Based out of Sonagachhi in Kolkata, Asia’s largest red-light area, Durbar is also the organisation that steered the Usha cooperative bank.
Usha’s scheme allowing members to save as little as Rs 5 per day – which is collected from their door by the bank’s agents – has brought a significant positive impact on the lives of the state’s sex workers, especially those based in Sonagachhi. The bank performed so well that it has won awards – the state government recognised it as the best-run cooperative in 2014.
The economic impact on the bank is a reflection of the massive financial impact of the pandemic on sex workers.
During the first wave of the pandemic last year, the All India Network of Sex Workers (AINSW) had conducted a study on 250 sex workers in West Bengal, Gujarat, Uttar Pradesh, Delhi, Maharashtra and Kerala. Out of them, 30% had taken loans to meet regular expenses, while 47% had withdrawn from their savings in banks, an AINSW spokesperson said. Maharashtra-based Asha Care Trust, too, had conducted a survey last year that revealed a high share of sex workers took various kinds of loans, often from brothel owners or pimps, to survive through the troubled times.
Durbar Mahila Samannaya Committee had conducted a similar survey on sex workers in West Bengal during the pandemic last year. Of the 615 sex workers, 60% had spoken of some kind of a loan.
A recent survey conducted by Tafteesh, a platform for anti-trafficking stakeholders, including lawyers, researchers, psychologists, social workers and survivors of trafficking, has revealed that members of trafficking survivor collectives have also got trapped in debts.

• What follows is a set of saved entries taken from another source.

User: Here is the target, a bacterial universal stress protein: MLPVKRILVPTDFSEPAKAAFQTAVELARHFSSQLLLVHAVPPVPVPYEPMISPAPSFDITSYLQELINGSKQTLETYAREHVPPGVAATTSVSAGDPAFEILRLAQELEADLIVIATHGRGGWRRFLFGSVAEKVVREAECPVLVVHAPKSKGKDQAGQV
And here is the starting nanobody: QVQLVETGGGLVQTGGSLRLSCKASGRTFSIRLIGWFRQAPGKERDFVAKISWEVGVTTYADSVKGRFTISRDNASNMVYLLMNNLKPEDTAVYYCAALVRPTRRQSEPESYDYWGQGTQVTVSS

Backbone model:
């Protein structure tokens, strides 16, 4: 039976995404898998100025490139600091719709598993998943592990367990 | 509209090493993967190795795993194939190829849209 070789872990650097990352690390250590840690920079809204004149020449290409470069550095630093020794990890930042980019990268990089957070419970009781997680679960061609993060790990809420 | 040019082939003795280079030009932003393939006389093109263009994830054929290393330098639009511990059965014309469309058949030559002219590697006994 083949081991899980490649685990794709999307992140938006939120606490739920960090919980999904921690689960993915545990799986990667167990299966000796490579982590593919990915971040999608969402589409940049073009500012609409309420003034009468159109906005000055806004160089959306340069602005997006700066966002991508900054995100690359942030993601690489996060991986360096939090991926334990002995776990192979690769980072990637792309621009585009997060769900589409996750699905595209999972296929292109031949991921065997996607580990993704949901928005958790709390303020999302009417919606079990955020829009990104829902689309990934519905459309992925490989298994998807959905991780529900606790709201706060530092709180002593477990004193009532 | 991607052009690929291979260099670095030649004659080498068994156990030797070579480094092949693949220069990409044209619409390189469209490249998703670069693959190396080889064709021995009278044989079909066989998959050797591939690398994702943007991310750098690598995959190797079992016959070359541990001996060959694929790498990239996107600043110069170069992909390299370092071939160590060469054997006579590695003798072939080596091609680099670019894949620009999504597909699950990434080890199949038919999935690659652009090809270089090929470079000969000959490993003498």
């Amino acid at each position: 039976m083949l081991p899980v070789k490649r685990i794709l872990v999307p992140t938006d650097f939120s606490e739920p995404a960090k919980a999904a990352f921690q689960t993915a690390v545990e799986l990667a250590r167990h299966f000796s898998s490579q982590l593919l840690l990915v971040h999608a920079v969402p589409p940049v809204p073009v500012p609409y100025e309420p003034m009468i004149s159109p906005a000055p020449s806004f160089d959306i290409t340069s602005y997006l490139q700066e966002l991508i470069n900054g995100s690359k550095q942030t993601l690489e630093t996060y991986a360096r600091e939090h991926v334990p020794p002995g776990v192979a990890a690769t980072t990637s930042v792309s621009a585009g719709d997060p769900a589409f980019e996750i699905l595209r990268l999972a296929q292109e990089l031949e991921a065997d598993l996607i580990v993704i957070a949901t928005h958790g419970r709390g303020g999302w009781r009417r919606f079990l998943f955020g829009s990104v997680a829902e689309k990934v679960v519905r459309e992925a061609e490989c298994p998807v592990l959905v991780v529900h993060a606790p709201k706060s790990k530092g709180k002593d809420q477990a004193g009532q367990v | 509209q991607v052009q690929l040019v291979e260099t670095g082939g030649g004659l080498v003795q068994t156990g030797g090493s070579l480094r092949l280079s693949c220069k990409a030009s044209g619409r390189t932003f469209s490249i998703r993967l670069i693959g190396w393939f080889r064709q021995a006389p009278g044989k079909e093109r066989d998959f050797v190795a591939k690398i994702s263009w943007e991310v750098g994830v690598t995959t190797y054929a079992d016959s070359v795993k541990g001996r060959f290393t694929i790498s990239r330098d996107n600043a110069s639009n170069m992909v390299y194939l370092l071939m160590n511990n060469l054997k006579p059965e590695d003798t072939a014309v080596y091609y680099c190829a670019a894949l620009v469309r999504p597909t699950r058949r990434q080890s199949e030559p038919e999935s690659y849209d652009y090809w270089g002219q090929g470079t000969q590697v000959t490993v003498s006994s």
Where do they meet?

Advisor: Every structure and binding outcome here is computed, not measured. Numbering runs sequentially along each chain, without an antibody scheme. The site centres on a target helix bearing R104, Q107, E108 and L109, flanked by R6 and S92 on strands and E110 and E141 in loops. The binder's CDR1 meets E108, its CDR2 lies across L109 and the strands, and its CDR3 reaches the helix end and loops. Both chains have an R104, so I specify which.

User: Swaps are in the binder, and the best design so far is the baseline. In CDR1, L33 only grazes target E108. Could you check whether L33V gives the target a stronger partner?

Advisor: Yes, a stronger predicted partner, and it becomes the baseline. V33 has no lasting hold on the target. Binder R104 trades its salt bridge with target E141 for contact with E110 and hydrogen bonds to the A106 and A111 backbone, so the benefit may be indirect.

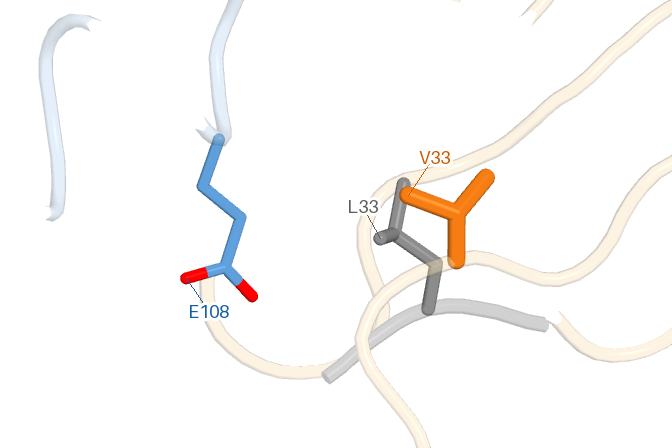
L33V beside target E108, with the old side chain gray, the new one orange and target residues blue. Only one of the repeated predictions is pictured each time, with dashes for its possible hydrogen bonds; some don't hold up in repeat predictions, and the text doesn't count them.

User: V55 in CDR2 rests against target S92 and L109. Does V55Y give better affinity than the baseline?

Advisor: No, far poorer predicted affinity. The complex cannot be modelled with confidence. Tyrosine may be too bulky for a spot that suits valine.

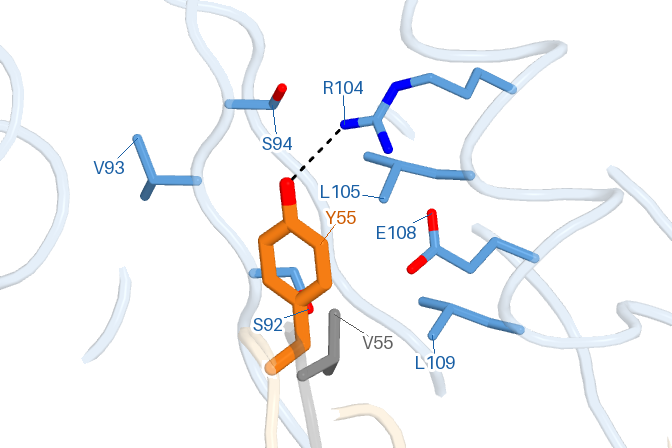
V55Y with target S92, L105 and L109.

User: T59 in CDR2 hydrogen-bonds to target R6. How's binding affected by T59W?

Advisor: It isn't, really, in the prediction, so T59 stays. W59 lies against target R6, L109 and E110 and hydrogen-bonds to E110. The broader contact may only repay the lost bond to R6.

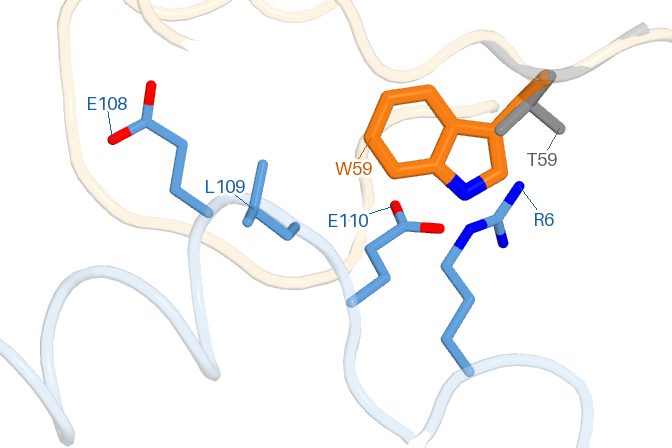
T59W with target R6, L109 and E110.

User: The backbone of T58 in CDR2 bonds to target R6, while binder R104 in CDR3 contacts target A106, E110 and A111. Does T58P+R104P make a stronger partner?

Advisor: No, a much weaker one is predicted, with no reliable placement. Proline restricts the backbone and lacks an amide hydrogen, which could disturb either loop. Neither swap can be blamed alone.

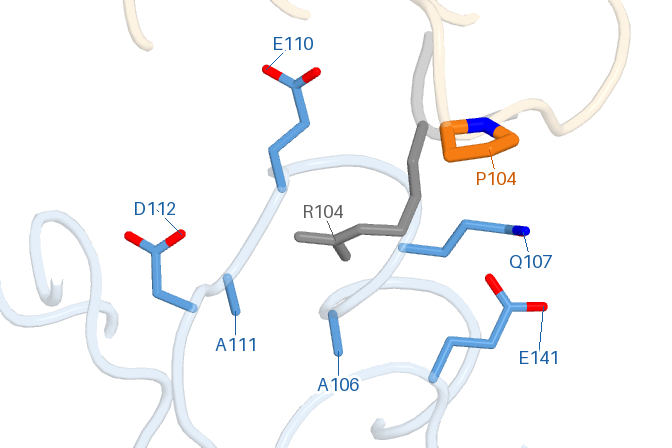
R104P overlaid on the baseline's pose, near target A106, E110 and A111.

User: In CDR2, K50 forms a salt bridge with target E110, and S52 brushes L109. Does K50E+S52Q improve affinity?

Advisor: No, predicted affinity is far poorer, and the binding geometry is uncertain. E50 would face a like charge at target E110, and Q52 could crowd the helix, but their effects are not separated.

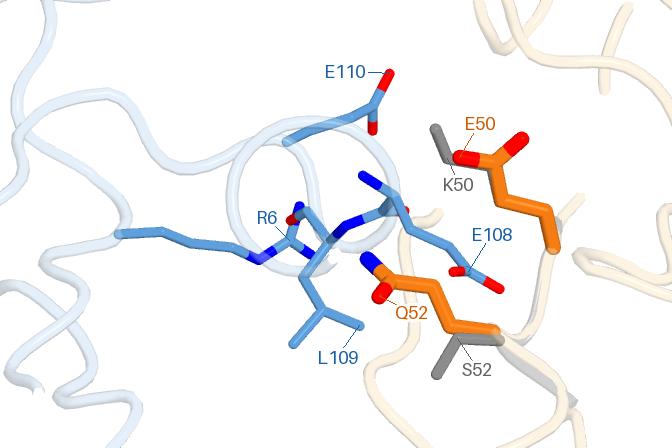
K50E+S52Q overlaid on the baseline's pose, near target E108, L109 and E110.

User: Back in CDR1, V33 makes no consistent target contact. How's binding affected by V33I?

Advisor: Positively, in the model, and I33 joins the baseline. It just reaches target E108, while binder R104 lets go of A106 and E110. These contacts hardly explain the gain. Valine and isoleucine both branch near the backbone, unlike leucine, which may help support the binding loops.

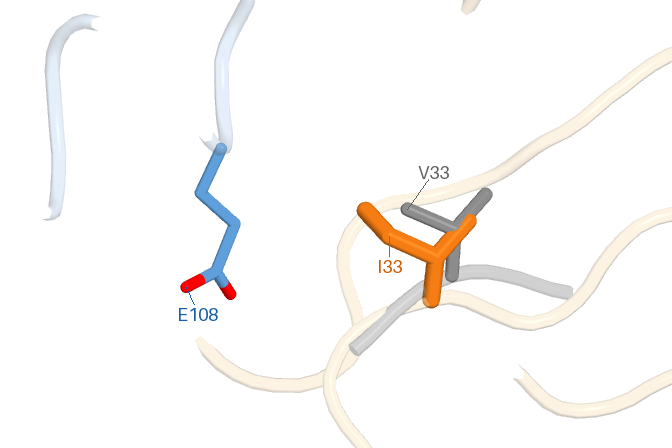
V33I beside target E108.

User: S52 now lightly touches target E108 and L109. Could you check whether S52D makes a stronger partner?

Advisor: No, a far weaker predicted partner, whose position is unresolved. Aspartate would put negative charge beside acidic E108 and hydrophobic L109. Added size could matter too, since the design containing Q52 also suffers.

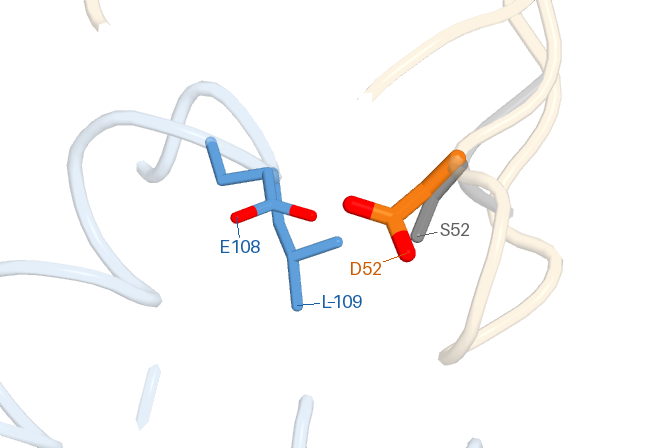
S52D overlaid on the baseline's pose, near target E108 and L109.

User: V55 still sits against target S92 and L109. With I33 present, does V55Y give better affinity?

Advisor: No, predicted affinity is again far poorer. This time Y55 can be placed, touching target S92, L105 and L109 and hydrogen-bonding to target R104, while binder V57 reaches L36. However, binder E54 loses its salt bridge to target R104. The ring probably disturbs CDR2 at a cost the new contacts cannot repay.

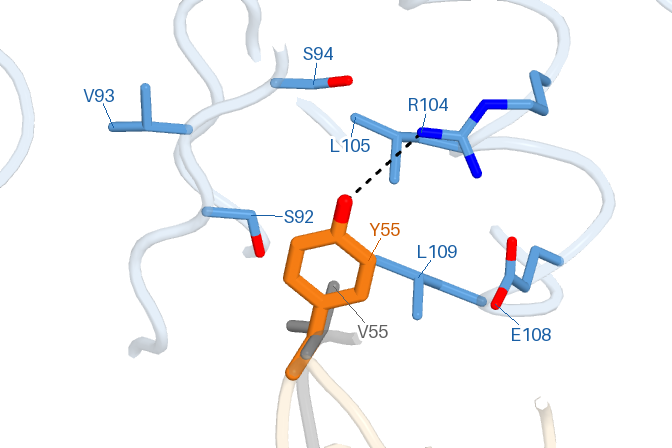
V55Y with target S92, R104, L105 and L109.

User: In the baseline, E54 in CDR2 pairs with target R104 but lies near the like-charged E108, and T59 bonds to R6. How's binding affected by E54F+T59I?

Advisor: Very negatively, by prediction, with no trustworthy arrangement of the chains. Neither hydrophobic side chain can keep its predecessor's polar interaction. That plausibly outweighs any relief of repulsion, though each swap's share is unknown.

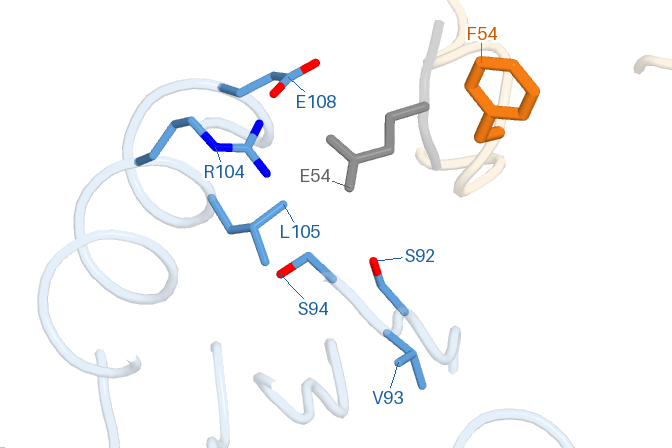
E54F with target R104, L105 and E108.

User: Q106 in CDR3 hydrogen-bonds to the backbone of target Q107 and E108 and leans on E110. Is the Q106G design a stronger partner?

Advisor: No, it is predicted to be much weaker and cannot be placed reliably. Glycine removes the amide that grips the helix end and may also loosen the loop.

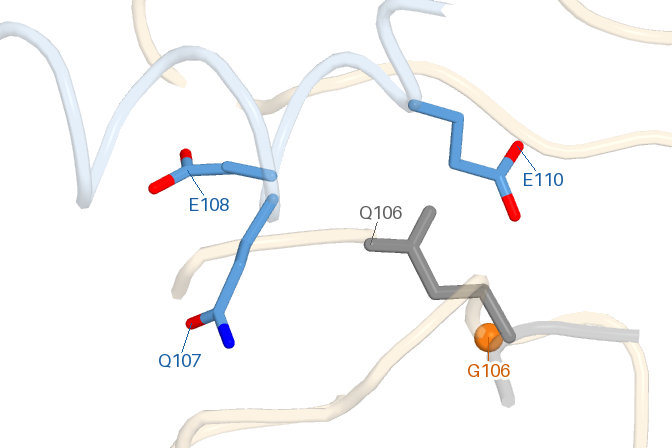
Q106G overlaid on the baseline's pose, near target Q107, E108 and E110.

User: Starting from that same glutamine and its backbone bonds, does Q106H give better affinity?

“The analysis also showed that the pandemic and accompanying restrictions have aggravated the economic condition of women in sex work who were already in a precarious situation being outside of the social protection mechanism. During this period, their debt amounts have increased exorbitantly. Out of the 142 survivors of commercial sexual exploitation and women in sex work analysed for the research, 99 have taken loans ranging between Rs 5,000 and Rs 5,50,000 during the second wave,” said the report.
The study was conducted in West Bengal, Chhattisgarh and Andhra Pradesh in May 2021. The rate of interest ranges from 2% per month to 20% per month.

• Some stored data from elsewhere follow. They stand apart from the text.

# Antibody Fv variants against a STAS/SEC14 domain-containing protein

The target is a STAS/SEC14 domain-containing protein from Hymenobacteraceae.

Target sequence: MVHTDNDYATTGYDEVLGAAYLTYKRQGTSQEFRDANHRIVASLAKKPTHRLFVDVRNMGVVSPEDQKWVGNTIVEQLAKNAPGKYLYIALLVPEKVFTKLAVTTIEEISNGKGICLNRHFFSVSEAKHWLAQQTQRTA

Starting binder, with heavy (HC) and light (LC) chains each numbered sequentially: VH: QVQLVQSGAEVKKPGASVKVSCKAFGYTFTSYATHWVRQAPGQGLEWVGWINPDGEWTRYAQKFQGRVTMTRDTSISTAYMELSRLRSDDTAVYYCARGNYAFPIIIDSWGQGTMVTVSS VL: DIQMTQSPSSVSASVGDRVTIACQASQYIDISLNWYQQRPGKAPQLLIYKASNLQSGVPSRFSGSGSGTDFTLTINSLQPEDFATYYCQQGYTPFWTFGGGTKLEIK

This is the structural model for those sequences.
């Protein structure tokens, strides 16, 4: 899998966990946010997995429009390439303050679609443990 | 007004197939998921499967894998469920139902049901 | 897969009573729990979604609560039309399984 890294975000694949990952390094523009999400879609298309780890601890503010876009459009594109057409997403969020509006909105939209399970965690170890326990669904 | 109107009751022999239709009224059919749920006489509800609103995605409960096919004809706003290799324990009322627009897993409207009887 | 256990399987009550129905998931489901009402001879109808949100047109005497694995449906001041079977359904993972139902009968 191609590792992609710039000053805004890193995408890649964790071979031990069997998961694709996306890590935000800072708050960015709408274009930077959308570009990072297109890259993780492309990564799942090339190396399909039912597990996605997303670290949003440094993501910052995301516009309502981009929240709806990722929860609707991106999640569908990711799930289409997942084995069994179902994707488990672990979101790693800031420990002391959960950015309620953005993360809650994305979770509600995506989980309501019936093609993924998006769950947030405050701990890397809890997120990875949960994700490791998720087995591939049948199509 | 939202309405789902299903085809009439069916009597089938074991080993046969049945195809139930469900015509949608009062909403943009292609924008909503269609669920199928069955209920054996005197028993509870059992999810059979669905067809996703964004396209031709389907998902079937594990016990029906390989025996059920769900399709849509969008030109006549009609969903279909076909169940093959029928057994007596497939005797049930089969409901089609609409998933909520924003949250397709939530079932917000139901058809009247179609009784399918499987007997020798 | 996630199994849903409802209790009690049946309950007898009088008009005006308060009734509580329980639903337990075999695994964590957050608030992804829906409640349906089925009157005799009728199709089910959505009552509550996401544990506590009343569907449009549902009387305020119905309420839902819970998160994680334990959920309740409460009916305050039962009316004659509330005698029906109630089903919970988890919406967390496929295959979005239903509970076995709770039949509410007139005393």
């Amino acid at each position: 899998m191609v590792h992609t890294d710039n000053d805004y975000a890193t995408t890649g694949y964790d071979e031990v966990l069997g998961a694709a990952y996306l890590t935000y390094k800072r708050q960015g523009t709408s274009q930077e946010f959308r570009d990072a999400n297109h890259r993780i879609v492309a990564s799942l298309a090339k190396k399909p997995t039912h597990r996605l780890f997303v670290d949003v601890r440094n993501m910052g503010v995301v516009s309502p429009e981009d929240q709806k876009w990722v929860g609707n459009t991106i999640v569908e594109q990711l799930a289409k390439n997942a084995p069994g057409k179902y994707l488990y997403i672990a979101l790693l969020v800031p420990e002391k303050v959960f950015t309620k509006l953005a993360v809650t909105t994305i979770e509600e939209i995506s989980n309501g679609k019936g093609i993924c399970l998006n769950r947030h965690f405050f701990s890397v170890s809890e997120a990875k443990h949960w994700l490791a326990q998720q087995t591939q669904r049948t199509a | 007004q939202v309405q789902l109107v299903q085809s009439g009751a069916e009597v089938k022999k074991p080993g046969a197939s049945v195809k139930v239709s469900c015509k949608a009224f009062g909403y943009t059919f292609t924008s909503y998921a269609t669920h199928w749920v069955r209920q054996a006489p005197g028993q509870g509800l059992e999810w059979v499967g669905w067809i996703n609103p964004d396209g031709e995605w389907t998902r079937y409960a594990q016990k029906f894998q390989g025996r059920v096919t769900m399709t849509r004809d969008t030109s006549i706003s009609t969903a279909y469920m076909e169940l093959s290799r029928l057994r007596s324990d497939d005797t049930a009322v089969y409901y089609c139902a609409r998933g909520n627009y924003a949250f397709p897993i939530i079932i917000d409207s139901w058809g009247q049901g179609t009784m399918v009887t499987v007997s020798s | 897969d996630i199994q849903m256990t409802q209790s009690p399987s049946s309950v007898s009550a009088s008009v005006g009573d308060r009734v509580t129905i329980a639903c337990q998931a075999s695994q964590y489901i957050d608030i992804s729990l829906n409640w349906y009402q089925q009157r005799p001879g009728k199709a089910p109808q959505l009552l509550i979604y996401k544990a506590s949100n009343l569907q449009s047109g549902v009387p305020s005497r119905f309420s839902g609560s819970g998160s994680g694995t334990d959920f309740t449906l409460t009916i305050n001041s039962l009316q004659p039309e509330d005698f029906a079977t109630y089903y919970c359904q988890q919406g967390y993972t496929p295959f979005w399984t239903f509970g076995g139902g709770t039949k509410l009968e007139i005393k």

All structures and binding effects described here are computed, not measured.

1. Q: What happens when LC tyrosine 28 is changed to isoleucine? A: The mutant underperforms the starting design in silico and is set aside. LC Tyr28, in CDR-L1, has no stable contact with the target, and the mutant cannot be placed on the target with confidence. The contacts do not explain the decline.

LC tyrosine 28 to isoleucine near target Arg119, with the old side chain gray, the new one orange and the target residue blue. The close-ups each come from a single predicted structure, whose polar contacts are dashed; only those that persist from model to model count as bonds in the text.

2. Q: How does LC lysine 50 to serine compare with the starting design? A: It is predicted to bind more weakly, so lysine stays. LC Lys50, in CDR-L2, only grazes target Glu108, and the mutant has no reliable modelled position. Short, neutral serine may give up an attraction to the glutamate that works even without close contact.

According to Priti Patkar, a Maharashtra-based social activist working with sex workers in the state, many sex workers were forced to take loans from private lenders at higher interest rates during the first wave of the pandemic.
“We conducted a survey during the first wave which revealed sex workers were taking loans to survive. For their daily meals, they were entirely dependent on donations. We have not conducted any such survey during the second wave, but we have heard the same thing has happened this time, too,” said Patkar, who leads the NGO, Prerana.
She added that the Maharashtra government did offer some financial relief but it did not reach all.